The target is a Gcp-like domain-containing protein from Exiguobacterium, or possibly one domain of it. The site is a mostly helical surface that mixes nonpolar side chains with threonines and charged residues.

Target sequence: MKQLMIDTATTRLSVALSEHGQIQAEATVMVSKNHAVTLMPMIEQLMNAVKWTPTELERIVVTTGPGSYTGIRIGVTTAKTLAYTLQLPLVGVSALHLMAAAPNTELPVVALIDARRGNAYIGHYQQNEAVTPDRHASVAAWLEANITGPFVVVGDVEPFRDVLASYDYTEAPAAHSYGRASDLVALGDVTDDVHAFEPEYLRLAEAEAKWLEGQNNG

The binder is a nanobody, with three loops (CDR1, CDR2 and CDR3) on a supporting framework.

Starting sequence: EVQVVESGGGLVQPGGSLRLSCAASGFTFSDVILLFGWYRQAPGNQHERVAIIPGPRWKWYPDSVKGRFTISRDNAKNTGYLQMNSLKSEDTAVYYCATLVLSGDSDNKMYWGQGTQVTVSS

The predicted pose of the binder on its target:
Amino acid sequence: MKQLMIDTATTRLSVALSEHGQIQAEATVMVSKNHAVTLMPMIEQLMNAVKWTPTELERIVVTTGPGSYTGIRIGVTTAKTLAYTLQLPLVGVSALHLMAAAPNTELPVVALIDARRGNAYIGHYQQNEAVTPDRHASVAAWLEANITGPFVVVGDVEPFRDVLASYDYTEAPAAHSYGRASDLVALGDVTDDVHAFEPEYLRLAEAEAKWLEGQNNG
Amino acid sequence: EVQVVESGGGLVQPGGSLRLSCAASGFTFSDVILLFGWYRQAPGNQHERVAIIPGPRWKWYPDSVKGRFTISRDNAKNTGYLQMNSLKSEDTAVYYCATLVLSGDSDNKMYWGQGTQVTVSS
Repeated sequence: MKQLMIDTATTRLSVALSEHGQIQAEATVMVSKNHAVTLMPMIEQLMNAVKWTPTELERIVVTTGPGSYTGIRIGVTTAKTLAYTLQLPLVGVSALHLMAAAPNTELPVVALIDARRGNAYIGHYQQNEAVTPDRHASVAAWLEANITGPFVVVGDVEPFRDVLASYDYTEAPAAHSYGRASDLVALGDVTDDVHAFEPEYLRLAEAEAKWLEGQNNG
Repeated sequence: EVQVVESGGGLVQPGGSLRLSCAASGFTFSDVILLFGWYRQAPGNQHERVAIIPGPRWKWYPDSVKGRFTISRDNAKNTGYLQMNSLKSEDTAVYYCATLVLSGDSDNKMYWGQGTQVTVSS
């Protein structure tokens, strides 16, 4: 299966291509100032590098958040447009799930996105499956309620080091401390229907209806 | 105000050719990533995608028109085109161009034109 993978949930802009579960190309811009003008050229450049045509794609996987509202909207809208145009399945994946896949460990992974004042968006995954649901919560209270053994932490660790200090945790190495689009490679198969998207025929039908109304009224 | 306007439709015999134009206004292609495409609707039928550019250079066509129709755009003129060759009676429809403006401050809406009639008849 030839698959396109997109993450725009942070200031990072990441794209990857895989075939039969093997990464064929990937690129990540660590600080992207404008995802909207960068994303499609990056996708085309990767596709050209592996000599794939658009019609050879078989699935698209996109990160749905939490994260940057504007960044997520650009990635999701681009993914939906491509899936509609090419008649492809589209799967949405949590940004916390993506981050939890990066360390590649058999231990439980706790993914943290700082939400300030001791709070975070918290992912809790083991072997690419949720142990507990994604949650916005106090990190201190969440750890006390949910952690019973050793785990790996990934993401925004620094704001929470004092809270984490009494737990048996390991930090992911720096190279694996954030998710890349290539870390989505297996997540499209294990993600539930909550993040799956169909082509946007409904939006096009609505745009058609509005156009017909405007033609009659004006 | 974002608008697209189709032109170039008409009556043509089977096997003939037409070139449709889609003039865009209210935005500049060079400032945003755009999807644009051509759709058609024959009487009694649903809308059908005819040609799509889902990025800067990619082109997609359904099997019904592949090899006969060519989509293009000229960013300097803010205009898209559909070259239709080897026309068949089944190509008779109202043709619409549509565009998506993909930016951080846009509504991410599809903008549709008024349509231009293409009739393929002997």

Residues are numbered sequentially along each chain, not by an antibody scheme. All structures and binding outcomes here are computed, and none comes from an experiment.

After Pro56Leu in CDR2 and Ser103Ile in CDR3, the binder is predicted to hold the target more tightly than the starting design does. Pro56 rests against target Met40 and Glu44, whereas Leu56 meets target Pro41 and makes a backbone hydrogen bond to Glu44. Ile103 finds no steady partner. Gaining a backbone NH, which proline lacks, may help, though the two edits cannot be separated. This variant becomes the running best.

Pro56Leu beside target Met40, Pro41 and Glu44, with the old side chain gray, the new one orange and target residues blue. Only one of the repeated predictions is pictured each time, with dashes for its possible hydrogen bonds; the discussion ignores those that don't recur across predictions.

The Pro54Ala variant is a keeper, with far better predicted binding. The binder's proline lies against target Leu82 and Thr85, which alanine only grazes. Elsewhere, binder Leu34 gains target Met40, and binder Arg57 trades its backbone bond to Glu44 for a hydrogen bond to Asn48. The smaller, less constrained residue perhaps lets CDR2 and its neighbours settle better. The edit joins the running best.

#####

Exercise directions: Return all the data exactly as given.

Exercise output:
The target is a Gcp-like domain-containing protein from Exiguobacterium, or possibly one domain of it. The site is a mostly helical surface that mixes nonpolar side chains with threonines and charged residues.

Target sequence: MKQLMIDTATTRLSVALSEHGQIQAEATVMVSKNHAVTLMPMIEQLMNAVKWTPTELERIVVTTGPGSYTGIRIGVTTAKTLAYTLQLPLVGVSALHLMAAAPNTELPVVALIDARRGNAYIGHYQQNEAVTPDRHASVAAWLEANITGPFVVVGDVEPFRDVLASYDYTEAPAAHSYGRASDLVALGDVTDDVHAFEPEYLRLAEAEAKWLEGQNNG

The binder is a nanobody, with three loops (CDR1, CDR2 and CDR3) on a supporting framework.

Starting sequence: EVQVVESGGGLVQPGGSLRLSCAASGFTFSDVILLFGWYRQAPGNQHERVAIIPGPRWKWYPDSVKGRFTISRDNAKNTGYLQMNSLKSEDTAVYYCATLVLSGDSDNKMYWGQGTQVTVSS

The predicted pose of the binder on its target:
Amino acid sequence: MKQLMIDTATTRLSVALSEHGQIQAEATVMVSKNHAVTLMPMIEQLMNAVKWTPTELERIVVTTGPGSYTGIRIGVTTAKTLAYTLQLPLVGVSALHLMAAAPNTELPVVALIDARRGNAYIGHYQQNEAVTPDRHASVAAWLEANITGPFVVVGDVEPFRDVLASYDYTEAPAAHSYGRASDLVALGDVTDDVHAFEPEYLRLAEAEAKWLEGQNNG
Amino acid sequence: EVQVVESGGGLVQPGGSLRLSCAASGFTFSDVILLFGWYRQAPGNQHERVAIIPGPRWKWYPDSVKGRFTISRDNAKNTGYLQMNSLKSEDTAVYYCATLVLSGDSDNKMYWGQGTQVTVSS
Repeated sequence: MKQLMIDTATTRLSVALSEHGQIQAEATVMVSKNHAVTLMPMIEQLMNAVKWTPTELERIVVTTGPGSYTGIRIGVTTAKTLAYTLQLPLVGVSALHLMAAAPNTELPVVALIDARRGNAYIGHYQQNEAVTPDRHASVAAWLEANITGPFVVVGDVEPFRDVLASYDYTEAPAAHSYGRASDLVALGDVTDDVHAFEPEYLRLAEAEAKWLEGQNNG
Repeated sequence: EVQVVESGGGLVQPGGSLRLSCAASGFTFSDVILLFGWYRQAPGNQHERVAIIPGPRWKWYPDSVKGRFTISRDNAKNTGYLQMNSLKSEDTAVYYCATLVLSGDSDNKMYWGQGTQVTVSS
């Protein structure tokens, strides 16, 4: 299966291509100032590098958040447009799930996105499956309620080091401390229907209806 | 105000050719990533995608028109085109161009034109 993978949930802009579960190309811009003008050229450049045509794609996987509202909207809208145009399945994946896949460990992974004042968006995954649901919560209270053994932490660790200090945790190495689009490679198969998207025929039908109304009224 | 306007439709015999134009206004292609495409609707039928550019250079066509129709755009003129060759009676429809403006401050809406009639008849 030839698959396109997109993450725009942070200031990072990441794209990857895989075939039969093997990464064929990937690129990540660590600080992207404008995802909207960068994303499609990056996708085309990767596709050209592996000599794939658009019609050879078989699935698209996109990160749905939490994260940057504007960044997520650009990635999701681009993914939906491509899936509609090419008649492809589209799967949405949590940004916390993506981050939890990066360390590649058999231990439980706790993914943290700082939400300030001791709070975070918290992912809790083991072997690419949720142990507990994604949650916005106090990190201190969440750890006390949910952690019973050793785990790996990934993401925004620094704001929470004092809270984490009494737990048996390991930090992911720096190279694996954030998710890349290539870390989505297996997540499209294990993600539930909550993040799956169909082509946007409904939006096009609505745009058609509005156009017909405007033609009659004006 | 974002608008697209189709032109170039008409009556043509089977096997003939037409070139449709889609003039865009209210935005500049060079400032945003755009999807644009051509759709058609024959009487009694649903809308059908005819040609799509889902990025800067990619082109997609359904099997019904592949090899006969060519989509293009000229960013300097803010205009898209559909070259239709080897026309068949089944190509008779109202043709619409549509565009998506993909930016951080846009509504991410599809903008549709008024349509231009293409009739393929002997």

Residues are numbered sequentially along each chain, not by an antibody scheme. All structures and binding outcomes here are computed, and none comes from an experiment.

After Pro56Leu in CDR2 and Ser103Ile in CDR3, the binder is predicted to hold the target more tightly than the starting design does. Pro56 rests against target Met40 and Glu44, whereas Leu56 meets target Pro41 and makes a backbone hydrogen bond to Glu44. Ile103 finds no steady partner. Gaining a backbone NH, which proline lacks, may help, though the two edits cannot be separated. This variant becomes the running best.

Pro56Leu beside target Met40, Pro41 and Glu44, with the old side chain gray, the new one orange and target residues blue. Only one of the repeated predictions is pictured each time, with dashes for its possible hydrogen bonds; the discussion ignores those that don't recur across predictions.

The Pro54Ala variant is a keeper, with far better predicted binding. The binder's proline lies against target Leu82 and Thr85, which alanine only grazes. Elsewhere, binder Leu34 gains target Met40, and binder Arg57 trades its backbone bond to Glu44 for a hydrogen bond to Asn48. The smaller, less constrained residue perhaps lets CDR2 and its neighbours settle better. The edit joins the running best.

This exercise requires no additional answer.